**Task goal**: Your answer should be the lines of the data below that contain "which".

**Material for the task**:
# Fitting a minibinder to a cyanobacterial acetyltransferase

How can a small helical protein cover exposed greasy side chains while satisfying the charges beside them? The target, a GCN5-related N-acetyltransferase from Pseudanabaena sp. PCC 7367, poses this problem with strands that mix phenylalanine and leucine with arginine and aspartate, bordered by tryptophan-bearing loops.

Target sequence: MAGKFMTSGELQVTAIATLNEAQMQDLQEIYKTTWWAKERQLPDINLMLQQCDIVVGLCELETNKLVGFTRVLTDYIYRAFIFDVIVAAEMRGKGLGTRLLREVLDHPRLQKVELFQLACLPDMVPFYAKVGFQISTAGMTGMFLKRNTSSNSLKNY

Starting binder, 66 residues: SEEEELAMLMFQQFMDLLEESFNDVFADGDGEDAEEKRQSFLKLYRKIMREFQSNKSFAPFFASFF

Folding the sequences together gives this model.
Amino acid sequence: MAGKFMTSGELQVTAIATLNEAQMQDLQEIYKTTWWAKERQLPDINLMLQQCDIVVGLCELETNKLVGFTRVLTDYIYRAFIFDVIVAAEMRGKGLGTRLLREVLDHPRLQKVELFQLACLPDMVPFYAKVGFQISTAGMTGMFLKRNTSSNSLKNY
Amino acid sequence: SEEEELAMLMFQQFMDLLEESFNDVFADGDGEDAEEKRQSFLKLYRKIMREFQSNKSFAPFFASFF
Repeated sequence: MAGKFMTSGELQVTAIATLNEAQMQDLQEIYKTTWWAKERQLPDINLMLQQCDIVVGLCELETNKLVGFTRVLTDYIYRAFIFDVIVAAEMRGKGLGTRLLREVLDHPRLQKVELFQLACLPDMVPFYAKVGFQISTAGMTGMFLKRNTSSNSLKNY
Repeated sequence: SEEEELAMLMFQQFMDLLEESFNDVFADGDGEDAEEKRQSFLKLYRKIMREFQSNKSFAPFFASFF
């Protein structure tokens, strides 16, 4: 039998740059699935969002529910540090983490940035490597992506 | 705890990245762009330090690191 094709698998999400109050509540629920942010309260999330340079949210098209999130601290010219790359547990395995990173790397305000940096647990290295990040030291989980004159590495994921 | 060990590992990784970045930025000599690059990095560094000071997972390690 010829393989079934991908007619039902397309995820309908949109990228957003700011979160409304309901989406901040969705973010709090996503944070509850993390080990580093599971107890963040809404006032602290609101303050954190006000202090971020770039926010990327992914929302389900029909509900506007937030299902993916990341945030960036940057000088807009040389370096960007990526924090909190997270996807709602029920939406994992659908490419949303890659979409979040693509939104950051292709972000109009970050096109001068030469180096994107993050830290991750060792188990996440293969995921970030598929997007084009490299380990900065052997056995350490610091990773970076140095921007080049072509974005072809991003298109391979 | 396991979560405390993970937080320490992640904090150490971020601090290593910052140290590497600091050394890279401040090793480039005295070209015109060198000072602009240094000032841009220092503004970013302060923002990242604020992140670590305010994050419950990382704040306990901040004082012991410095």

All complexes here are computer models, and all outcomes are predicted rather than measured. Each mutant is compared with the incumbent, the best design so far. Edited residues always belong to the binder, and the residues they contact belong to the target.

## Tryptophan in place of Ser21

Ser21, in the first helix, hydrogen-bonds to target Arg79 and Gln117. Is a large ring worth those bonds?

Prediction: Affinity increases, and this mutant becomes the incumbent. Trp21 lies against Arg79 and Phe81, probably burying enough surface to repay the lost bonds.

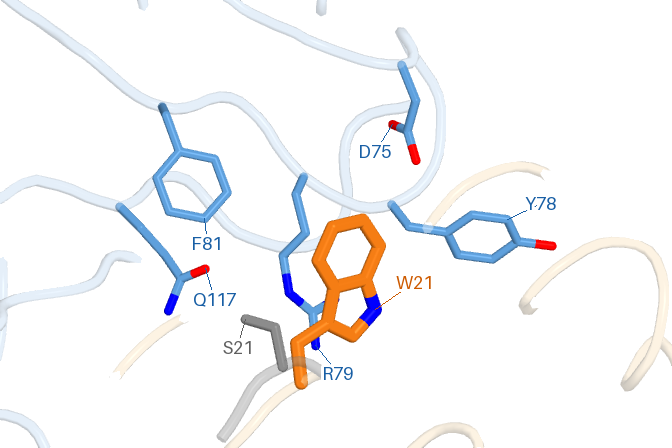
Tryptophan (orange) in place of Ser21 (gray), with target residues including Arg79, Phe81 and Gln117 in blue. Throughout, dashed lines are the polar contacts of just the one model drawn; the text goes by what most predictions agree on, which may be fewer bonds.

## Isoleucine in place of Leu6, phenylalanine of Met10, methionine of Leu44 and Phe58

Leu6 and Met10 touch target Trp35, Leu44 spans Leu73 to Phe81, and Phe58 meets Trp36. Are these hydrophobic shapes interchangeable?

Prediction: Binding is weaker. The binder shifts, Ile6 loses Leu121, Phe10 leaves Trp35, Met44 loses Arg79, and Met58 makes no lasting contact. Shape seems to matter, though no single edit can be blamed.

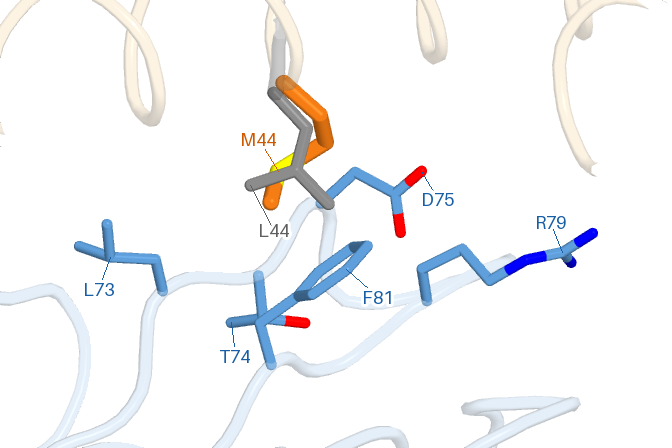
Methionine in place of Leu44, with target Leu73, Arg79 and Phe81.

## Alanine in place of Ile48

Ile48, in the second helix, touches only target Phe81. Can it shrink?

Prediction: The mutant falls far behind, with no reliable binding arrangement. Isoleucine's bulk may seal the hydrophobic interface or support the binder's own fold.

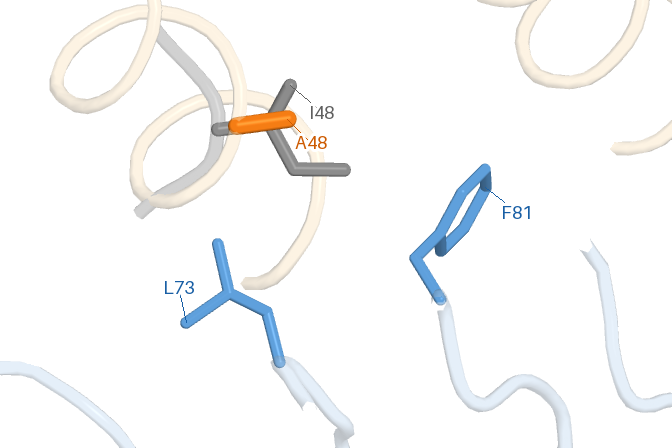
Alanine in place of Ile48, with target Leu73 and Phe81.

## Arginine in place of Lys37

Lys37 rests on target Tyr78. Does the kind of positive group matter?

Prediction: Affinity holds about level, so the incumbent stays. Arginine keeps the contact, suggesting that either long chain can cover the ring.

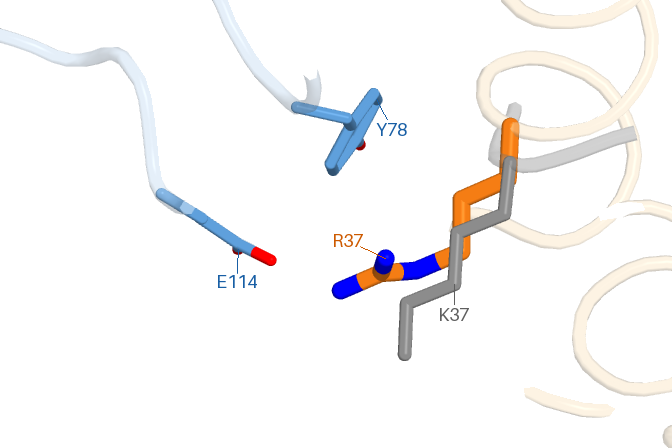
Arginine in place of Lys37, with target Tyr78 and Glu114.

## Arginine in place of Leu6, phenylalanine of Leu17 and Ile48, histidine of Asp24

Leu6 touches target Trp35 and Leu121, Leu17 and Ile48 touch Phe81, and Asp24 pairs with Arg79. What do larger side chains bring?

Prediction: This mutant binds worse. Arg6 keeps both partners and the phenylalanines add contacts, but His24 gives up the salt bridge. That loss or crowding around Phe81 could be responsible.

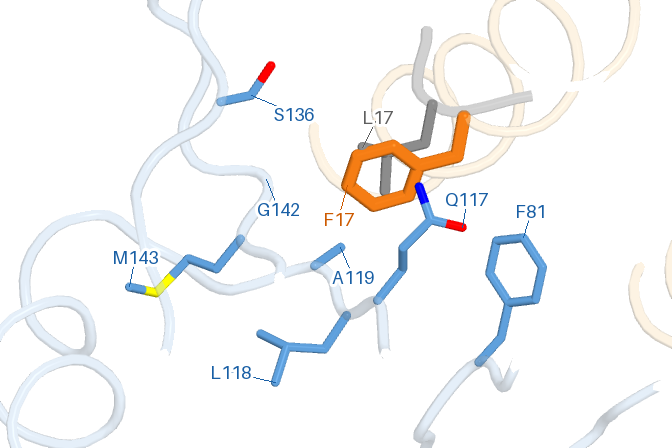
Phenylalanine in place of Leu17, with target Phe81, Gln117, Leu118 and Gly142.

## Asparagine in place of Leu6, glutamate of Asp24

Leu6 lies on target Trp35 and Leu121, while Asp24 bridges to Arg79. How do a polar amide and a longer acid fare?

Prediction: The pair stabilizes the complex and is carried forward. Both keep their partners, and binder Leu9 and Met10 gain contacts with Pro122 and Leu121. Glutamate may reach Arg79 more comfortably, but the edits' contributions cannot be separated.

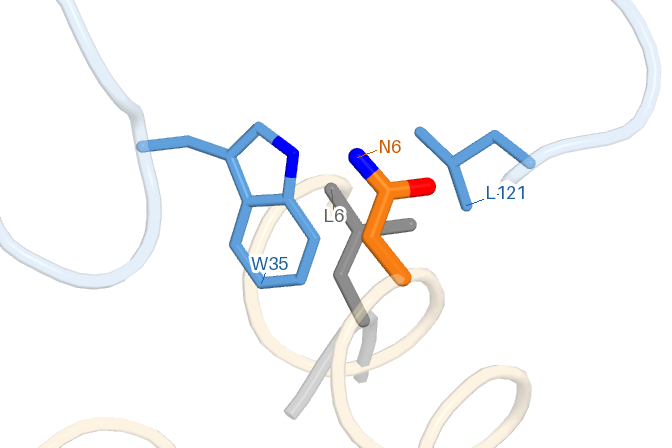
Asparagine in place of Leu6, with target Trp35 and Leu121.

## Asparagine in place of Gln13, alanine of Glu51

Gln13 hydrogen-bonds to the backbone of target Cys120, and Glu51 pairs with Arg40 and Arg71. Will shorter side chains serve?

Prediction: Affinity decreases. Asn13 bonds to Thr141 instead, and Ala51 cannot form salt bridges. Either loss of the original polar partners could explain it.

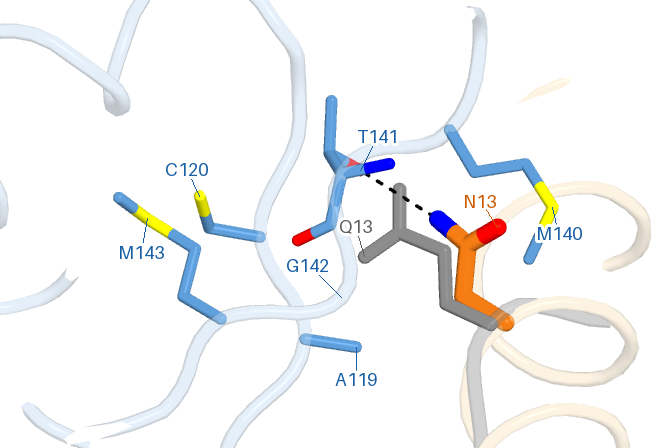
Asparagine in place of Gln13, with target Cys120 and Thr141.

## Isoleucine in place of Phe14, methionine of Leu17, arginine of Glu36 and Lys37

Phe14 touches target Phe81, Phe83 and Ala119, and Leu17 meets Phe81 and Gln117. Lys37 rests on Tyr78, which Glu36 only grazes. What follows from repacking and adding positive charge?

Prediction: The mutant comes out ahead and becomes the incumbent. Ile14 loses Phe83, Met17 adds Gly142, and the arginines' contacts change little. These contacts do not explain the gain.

**Response to the exercise**:
Tryptophan (orange) in place of Ser21 (gray), with target residues including Arg79, Phe81 and Gln117 in blue. Throughout, dashed lines are the polar contacts of just the one model drawn; the text goes by what most predictions agree on, which may be fewer bonds.
Phe14 touches target Phe81, Phe83 and Ala119, and Leu17 meets Phe81 and Gln117. Lys37 rests on Tyr78, which Glu36 only grazes. What follows from repacking and adding positive charge?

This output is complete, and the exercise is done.